而时紧时松的南风被夏阳烧热,然后卷起黄浪,漫过田畈,一波一波地涌向远方,将那躺在蓝天白云下的夏山,撞出编钟般的美妙乐拍。就连山里人家的竹篱,也似挡不住金浪冲击,摇摇晃晃地站不稳脚跟。
此时,一年一度的杜鹃,也在子规的啼鸣中醒来,相成火气,将岭峦旷野一一点燃。那堆堆艳红的火苗,烧旺了故乡的五月。
在牛鞭甩绿了河边的柳林后,我那牧牛的童年,便在麦垄边浪漫。牛在地头儿用长舌卷食着嫩绿夏草,我和小伙伴们,则嬉戏在南岗下的麦地旁,掐一支麦管做成麦笛,吹响了蓝天白云,陶醉了阡陌村舍。长在地墈上,又红又甜的麦泡,甜蜜了我的童真。
正是割麦的日子,家家磨响的镰刀声,首先擦亮了山村黎明。腰间晃着乌黑长辫的村姑,胸前鼓着壮实肌肉的小伙,一起踏着鸡鸣狗吠,走向田野,走向丰收。俄而,有串山歌在金黄沉甸的麦穗间传开,能让天上朦胧、飘逸的云巾驻足聆听,能让林间唱晨的鸟儿闭嘴脸红。
一天下来,当夕阳终于坠向西天,那不舍迸发的红光,便从割过的麦茬踏迹涌过,给山村的屋顶镶上了金边。而远远望去,袅袅升腾的条条炊烟,像是在亲切招手,呼唤着人们归家。大群的男女便手握卷刃的镰刀,挑着一担担麦秸满足而归。此时,笑语穿过了村边竹林,灯光从一孔孔瓦屋的窗口泻出,使得山村于黄昏中,睁开了夜的眼睛。

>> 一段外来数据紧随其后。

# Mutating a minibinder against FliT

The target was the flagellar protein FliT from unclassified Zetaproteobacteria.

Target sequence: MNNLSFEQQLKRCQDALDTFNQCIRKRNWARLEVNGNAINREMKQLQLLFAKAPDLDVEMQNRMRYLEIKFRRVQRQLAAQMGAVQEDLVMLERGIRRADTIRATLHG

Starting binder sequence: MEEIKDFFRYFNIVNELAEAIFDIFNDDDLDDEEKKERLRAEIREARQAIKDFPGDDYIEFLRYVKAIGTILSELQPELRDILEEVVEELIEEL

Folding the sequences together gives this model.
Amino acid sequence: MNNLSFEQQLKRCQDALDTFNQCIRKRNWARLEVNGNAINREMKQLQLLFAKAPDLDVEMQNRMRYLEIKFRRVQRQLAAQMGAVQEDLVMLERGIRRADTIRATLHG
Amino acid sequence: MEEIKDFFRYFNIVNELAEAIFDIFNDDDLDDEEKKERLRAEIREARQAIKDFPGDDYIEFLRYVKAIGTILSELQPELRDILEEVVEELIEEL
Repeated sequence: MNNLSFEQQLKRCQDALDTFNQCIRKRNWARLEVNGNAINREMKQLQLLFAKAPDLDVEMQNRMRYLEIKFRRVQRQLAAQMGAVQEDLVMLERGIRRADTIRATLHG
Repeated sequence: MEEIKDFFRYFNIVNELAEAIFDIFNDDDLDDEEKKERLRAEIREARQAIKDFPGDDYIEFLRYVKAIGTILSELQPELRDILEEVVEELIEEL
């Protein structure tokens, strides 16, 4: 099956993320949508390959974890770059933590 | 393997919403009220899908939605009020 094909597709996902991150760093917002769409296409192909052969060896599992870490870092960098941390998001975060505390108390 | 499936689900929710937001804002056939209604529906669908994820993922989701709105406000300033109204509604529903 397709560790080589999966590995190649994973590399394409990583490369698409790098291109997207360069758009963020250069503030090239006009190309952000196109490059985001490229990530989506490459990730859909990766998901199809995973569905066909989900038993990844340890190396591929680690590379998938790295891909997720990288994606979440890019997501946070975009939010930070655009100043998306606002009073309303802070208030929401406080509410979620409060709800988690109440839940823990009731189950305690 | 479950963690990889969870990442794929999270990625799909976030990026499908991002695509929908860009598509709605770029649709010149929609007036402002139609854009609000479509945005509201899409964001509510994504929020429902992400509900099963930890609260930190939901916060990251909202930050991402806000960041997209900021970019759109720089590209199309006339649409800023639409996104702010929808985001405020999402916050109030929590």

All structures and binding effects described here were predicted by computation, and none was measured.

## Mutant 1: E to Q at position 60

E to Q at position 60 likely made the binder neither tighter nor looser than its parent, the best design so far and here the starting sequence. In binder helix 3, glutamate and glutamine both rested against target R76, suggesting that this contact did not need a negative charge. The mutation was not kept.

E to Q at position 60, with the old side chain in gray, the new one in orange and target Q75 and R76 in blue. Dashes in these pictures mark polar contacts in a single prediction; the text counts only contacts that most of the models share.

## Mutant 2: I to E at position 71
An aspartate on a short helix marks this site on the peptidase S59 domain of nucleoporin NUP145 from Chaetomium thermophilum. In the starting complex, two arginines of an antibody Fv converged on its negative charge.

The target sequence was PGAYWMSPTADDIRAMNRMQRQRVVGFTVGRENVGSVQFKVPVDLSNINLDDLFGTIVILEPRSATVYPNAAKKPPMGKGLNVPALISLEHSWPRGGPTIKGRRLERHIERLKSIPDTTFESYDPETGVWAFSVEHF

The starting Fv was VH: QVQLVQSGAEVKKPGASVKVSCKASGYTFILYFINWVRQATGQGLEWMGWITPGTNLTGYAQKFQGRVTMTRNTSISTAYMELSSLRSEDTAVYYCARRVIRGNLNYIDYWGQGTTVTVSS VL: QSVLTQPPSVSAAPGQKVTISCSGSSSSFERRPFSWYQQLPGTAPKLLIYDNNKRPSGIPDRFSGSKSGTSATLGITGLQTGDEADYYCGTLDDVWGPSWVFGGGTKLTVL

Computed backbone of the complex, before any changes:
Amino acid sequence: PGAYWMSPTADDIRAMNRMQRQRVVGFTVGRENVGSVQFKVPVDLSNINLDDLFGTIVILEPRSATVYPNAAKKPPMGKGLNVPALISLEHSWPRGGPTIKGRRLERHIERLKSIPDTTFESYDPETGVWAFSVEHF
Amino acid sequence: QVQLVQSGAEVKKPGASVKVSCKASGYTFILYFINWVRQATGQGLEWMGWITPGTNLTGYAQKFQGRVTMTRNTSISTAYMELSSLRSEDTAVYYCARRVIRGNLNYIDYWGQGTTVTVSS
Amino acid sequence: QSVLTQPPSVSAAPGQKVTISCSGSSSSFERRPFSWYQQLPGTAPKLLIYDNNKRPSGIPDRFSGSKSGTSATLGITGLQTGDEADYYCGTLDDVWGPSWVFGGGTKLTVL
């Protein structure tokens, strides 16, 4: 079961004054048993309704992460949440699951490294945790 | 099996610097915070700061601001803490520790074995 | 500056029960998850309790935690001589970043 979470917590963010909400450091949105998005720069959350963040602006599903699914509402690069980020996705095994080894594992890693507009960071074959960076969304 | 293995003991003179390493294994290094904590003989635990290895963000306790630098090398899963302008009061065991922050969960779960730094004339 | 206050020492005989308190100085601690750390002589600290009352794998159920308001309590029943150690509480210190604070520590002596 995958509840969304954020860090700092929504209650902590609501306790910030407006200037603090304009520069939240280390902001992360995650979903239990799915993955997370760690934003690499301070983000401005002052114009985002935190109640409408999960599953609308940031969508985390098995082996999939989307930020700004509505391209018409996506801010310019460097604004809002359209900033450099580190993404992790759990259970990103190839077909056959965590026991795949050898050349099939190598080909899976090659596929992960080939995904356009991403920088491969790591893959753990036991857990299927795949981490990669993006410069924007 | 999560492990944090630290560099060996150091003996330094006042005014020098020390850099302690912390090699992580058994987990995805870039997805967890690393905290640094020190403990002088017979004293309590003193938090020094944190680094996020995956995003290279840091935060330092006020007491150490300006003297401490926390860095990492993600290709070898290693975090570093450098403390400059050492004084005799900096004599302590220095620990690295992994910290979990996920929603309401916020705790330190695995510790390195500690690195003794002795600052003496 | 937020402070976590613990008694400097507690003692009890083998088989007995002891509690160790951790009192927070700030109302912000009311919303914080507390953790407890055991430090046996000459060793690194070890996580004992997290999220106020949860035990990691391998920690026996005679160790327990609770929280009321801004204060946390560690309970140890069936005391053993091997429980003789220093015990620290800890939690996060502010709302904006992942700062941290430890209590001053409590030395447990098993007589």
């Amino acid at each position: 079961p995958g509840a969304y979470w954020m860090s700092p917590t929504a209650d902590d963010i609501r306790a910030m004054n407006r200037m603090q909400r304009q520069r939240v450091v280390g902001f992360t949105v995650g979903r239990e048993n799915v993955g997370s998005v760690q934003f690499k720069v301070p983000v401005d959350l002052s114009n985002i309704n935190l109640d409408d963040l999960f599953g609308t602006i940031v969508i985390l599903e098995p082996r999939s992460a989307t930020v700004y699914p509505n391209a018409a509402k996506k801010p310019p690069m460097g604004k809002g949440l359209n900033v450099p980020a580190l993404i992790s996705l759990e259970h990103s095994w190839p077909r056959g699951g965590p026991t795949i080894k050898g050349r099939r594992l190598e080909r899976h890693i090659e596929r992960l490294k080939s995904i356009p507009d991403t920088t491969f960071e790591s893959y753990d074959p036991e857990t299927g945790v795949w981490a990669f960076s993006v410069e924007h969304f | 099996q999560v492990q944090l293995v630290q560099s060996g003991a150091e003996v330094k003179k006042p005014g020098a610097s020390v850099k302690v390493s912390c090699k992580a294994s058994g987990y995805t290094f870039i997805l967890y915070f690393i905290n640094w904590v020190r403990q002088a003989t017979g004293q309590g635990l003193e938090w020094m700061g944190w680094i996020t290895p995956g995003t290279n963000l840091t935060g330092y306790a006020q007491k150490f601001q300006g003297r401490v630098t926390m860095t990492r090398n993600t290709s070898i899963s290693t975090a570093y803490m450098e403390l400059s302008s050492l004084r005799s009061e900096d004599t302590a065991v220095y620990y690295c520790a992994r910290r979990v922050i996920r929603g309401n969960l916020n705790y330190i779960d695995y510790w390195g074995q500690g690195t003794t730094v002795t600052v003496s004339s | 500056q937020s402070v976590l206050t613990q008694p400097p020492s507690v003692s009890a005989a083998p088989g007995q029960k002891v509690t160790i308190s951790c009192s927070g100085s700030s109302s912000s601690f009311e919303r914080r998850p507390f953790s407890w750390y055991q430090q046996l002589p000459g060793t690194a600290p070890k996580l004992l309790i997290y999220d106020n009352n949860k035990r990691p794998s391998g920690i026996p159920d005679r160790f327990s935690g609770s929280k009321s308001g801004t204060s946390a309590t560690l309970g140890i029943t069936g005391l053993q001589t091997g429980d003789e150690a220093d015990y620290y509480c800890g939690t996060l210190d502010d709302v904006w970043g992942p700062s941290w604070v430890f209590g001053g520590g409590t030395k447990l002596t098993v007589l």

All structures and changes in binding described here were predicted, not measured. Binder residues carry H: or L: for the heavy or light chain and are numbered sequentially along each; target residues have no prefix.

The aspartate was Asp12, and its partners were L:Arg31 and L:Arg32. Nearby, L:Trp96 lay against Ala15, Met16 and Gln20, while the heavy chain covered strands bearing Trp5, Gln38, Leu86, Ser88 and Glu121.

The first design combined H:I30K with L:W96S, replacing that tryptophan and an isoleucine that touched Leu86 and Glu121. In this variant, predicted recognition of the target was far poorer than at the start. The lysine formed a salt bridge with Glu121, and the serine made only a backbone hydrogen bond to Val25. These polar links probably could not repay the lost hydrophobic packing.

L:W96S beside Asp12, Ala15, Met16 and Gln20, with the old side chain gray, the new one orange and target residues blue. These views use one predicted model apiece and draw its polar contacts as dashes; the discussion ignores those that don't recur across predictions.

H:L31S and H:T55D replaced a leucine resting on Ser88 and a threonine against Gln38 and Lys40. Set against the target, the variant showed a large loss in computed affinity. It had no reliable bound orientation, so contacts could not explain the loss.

最后,随着皎洁的月光升起,在家家户户的门前土坪上,响起了噼噼啪啪的连枷声。那是女人们拍打麦子,此起彼伏的脆响,构成了一首古老而有节奏的吟唱,渲染着山村的宁静,欢乐着故乡的不眠。
那真是个难忘而容易满足的年代,虽无锦衣玉食,却是只要有稻谷、麦子,就会有快乐的源泉,会有美好的向往。那时,我和父辈们一样,翻地整地,种麦收麦,麦子就是我的追求,麦子就是我的生命。

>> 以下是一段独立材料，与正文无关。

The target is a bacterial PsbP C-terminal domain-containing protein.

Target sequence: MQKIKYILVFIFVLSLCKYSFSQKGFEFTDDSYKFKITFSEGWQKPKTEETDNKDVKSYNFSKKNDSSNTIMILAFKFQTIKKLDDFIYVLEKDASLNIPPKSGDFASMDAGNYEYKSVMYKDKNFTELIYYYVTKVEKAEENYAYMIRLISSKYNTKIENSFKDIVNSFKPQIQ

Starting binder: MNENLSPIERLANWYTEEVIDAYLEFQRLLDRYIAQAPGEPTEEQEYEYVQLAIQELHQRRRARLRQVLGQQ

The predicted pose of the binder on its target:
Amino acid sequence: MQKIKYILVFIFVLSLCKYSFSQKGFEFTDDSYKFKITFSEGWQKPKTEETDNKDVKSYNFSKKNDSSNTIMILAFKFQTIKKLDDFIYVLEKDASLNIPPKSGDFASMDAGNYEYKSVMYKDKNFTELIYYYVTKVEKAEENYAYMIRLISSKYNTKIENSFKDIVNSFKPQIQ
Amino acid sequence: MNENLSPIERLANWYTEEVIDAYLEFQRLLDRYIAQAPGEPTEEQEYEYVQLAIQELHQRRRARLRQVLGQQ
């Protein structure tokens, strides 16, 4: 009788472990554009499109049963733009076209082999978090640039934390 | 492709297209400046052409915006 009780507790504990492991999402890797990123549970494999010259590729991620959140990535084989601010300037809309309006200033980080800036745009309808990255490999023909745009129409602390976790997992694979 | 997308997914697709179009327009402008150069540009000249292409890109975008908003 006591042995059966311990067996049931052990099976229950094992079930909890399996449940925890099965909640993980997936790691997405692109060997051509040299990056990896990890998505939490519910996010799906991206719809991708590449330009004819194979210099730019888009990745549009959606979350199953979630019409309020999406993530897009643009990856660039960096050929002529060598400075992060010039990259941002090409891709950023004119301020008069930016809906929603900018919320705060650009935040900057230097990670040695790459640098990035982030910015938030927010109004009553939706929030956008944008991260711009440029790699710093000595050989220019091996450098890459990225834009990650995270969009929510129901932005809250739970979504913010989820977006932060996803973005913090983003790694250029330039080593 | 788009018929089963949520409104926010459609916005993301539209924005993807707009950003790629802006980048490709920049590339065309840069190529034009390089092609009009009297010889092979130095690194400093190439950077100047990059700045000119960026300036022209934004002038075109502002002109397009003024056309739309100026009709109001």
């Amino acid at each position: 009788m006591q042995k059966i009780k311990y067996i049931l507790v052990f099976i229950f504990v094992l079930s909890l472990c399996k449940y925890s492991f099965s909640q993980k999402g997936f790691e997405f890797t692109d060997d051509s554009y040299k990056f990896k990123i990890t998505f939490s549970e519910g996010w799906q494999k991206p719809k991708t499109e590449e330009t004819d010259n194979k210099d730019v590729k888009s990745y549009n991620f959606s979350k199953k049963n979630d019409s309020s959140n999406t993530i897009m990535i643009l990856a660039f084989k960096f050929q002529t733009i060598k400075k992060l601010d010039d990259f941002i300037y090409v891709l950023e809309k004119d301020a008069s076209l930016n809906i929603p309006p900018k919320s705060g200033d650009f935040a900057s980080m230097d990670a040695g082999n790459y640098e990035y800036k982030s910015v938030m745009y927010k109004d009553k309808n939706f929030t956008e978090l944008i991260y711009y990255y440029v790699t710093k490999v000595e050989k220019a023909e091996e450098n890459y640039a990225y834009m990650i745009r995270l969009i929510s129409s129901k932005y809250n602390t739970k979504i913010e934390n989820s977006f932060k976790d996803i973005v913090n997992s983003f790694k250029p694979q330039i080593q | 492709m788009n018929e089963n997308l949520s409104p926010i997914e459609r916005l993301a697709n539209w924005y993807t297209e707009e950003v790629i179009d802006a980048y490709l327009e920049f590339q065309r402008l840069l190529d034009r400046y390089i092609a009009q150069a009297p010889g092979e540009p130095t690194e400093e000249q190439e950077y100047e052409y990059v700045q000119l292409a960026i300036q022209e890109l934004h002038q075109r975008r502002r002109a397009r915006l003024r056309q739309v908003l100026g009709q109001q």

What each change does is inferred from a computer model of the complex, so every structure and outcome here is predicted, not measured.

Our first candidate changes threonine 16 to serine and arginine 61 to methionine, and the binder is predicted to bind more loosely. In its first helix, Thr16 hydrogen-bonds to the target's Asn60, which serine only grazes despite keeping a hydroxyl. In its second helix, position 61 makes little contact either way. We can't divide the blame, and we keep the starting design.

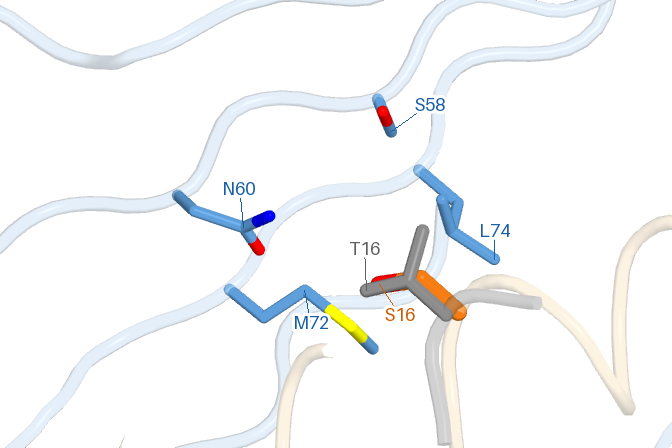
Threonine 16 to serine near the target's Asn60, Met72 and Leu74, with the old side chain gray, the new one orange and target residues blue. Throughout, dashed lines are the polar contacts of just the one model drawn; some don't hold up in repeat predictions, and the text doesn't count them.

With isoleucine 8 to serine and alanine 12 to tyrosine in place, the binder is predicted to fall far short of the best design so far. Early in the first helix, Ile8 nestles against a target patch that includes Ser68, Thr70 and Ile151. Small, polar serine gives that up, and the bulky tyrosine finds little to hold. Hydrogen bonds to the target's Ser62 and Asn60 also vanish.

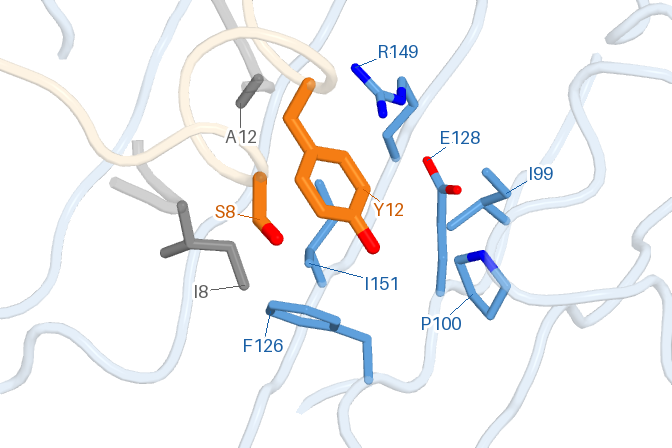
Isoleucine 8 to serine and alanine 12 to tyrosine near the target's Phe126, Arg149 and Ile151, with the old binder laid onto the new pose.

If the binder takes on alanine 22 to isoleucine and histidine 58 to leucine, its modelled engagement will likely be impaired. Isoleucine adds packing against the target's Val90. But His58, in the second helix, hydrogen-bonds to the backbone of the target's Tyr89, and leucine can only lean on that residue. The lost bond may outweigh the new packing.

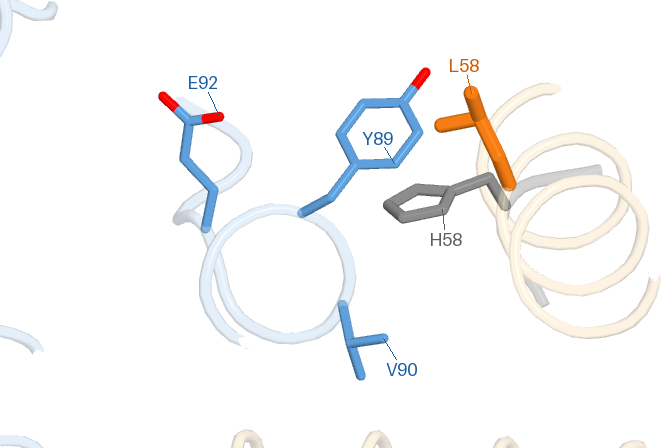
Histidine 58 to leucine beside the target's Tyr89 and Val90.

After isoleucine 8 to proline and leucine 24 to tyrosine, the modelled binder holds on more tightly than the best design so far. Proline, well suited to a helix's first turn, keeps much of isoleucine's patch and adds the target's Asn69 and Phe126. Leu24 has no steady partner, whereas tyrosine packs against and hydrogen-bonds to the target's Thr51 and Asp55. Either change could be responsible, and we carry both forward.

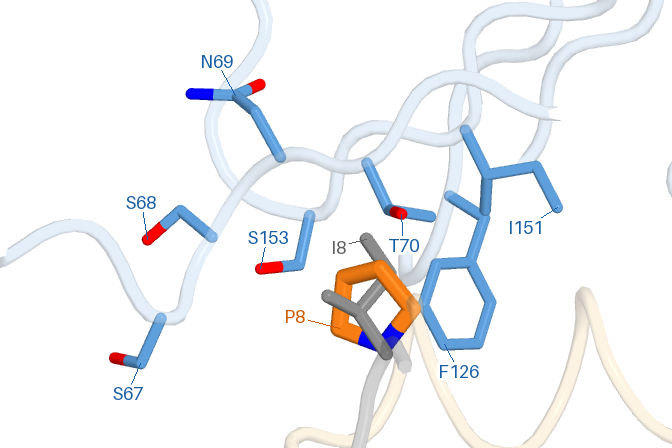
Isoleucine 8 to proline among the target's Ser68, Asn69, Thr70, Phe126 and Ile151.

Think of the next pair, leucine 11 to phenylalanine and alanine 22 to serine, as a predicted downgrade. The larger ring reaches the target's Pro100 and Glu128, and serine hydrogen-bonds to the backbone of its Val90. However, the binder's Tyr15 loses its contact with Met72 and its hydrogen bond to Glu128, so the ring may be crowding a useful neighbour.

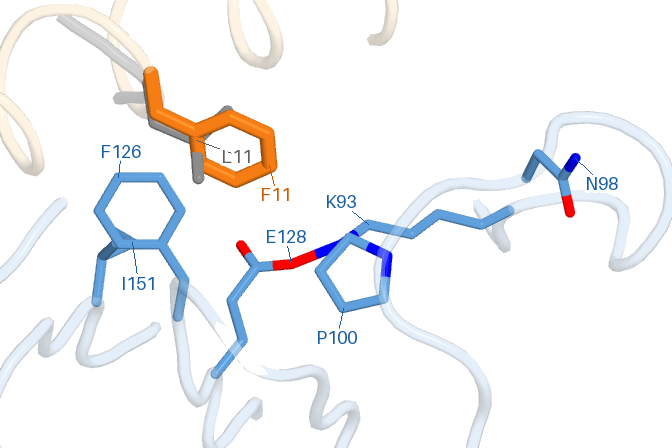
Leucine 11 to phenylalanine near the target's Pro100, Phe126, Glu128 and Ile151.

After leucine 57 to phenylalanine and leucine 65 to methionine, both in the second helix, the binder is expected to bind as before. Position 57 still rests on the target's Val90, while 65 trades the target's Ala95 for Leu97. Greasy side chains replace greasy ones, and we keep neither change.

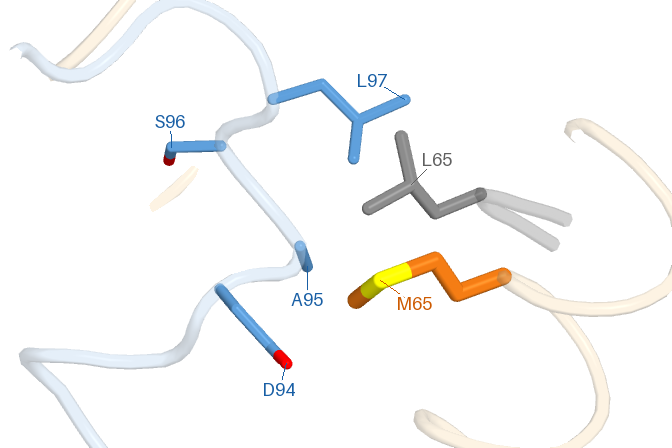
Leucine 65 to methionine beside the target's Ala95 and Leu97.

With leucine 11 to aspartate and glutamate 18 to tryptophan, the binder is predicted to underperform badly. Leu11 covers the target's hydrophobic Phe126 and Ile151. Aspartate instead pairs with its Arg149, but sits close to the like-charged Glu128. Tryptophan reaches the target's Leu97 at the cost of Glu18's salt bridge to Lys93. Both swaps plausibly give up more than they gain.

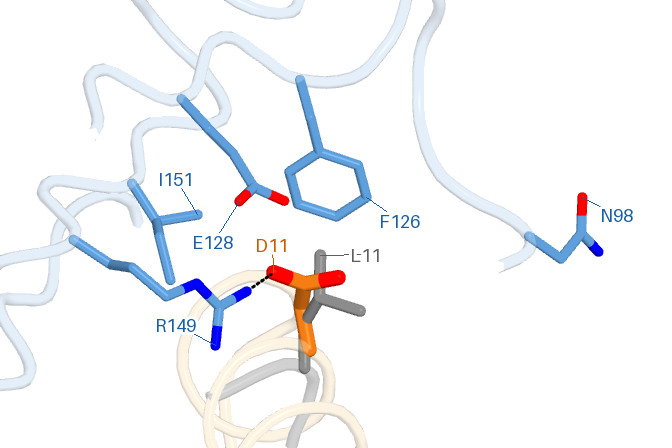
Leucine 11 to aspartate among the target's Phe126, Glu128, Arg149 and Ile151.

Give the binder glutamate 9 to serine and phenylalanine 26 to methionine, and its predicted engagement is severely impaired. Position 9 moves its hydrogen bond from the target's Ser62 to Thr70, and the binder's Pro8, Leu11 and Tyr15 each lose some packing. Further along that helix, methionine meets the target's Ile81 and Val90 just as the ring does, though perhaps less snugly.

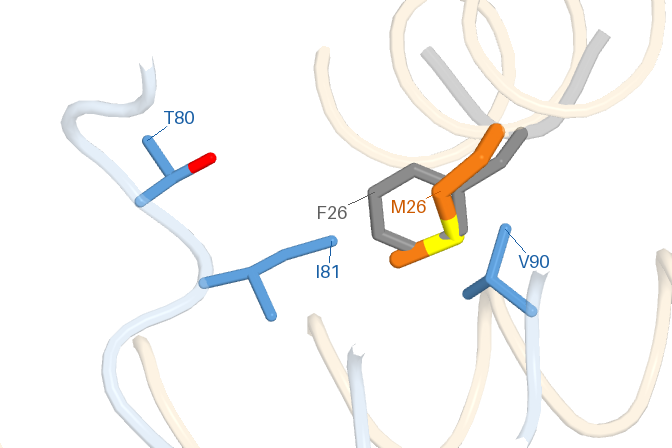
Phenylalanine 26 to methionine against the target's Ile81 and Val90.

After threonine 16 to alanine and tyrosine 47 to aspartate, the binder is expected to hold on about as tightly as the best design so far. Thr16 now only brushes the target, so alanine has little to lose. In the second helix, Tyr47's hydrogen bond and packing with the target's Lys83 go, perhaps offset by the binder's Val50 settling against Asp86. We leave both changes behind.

一晃白驹过隙,我的青丝都已染霜。尽管我早跳出农门,走进都市过上了幸福生活,但我始终没有走出江南故乡的烟火味,没有走出麦地。是那粒粒的饱满,丰腴了我的灵魂。而且,将继续厚重着我的人生冬季。
难忘鸡声
可以说,故乡的鸡声,参与了喂养我的童年。总记得太阳还未爬出东山窝时,村头大伯家的鸡声,就先唤醒了沉睡的山乡。然后是狗吠声中,被早起的人拉去犁田的牛叫,以及禾苗拔节、渠水流田的潺乐中,渐响巡田人踏碎蛙鳴的小唱。

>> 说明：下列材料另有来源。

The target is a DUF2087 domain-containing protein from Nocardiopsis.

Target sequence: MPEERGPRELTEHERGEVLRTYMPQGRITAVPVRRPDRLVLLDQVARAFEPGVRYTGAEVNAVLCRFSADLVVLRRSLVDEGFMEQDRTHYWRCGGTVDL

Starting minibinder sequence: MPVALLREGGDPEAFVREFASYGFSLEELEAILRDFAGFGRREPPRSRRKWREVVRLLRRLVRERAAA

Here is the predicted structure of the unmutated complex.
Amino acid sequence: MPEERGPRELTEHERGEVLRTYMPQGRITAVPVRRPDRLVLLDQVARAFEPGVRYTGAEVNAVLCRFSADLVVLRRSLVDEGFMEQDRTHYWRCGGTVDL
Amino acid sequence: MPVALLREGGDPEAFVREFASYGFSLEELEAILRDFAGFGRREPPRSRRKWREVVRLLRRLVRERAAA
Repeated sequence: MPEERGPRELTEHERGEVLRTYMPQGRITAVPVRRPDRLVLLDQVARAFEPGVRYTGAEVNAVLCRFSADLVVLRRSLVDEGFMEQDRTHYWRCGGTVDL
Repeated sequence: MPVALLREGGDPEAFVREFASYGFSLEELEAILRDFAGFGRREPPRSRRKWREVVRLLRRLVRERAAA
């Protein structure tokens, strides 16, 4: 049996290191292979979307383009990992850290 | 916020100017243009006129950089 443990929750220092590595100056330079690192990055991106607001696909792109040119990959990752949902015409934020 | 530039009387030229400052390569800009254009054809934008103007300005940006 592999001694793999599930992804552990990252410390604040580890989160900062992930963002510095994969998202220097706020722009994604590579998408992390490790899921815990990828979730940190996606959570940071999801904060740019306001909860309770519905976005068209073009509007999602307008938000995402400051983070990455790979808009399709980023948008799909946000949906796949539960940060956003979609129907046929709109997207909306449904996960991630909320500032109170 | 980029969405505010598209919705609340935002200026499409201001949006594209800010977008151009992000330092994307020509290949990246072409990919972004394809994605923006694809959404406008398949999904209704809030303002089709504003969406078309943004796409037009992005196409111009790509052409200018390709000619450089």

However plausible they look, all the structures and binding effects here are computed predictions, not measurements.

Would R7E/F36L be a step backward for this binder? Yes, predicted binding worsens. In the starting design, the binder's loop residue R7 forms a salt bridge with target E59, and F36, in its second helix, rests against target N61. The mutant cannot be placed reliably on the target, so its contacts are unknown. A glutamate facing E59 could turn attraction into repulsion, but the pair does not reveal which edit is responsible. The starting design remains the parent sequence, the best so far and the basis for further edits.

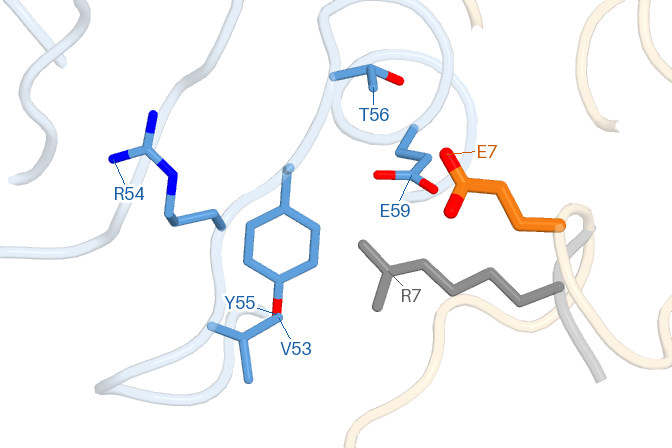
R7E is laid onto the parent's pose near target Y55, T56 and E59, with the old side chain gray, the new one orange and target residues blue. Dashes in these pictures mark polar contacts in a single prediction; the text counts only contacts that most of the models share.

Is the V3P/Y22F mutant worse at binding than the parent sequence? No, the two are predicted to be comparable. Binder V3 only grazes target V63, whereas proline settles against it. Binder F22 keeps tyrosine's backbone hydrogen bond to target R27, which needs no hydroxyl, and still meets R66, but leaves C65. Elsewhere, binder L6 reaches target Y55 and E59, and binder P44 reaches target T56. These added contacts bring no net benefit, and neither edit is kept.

当太阳终于露出了红脸,那烟霞深处的鸡声也已咯咯响成了一片,闯出篱笆,飞向晨野。“雄鸡一唱天下白”,如果说雄鸡的叫声具有高亢的穿透力,催人奋进,那么母鸡的叫声则有点低旋,带有炫耀。儿时哪懂得奋进,故我最爱听的,还是祖母养的小群母鸡叫。当我看见有母鸡从那篱边的窝里钻出后,骄傲地伸长脖子在院中欢叫,我就迅速地钻进鸡窝,扒出刚产的圆滚滚的鸡蛋,高兴地跑去交给祖母。尽管我知道祖母舍不得自家人吃,但我的铅笔和作业本,肯定会有着落。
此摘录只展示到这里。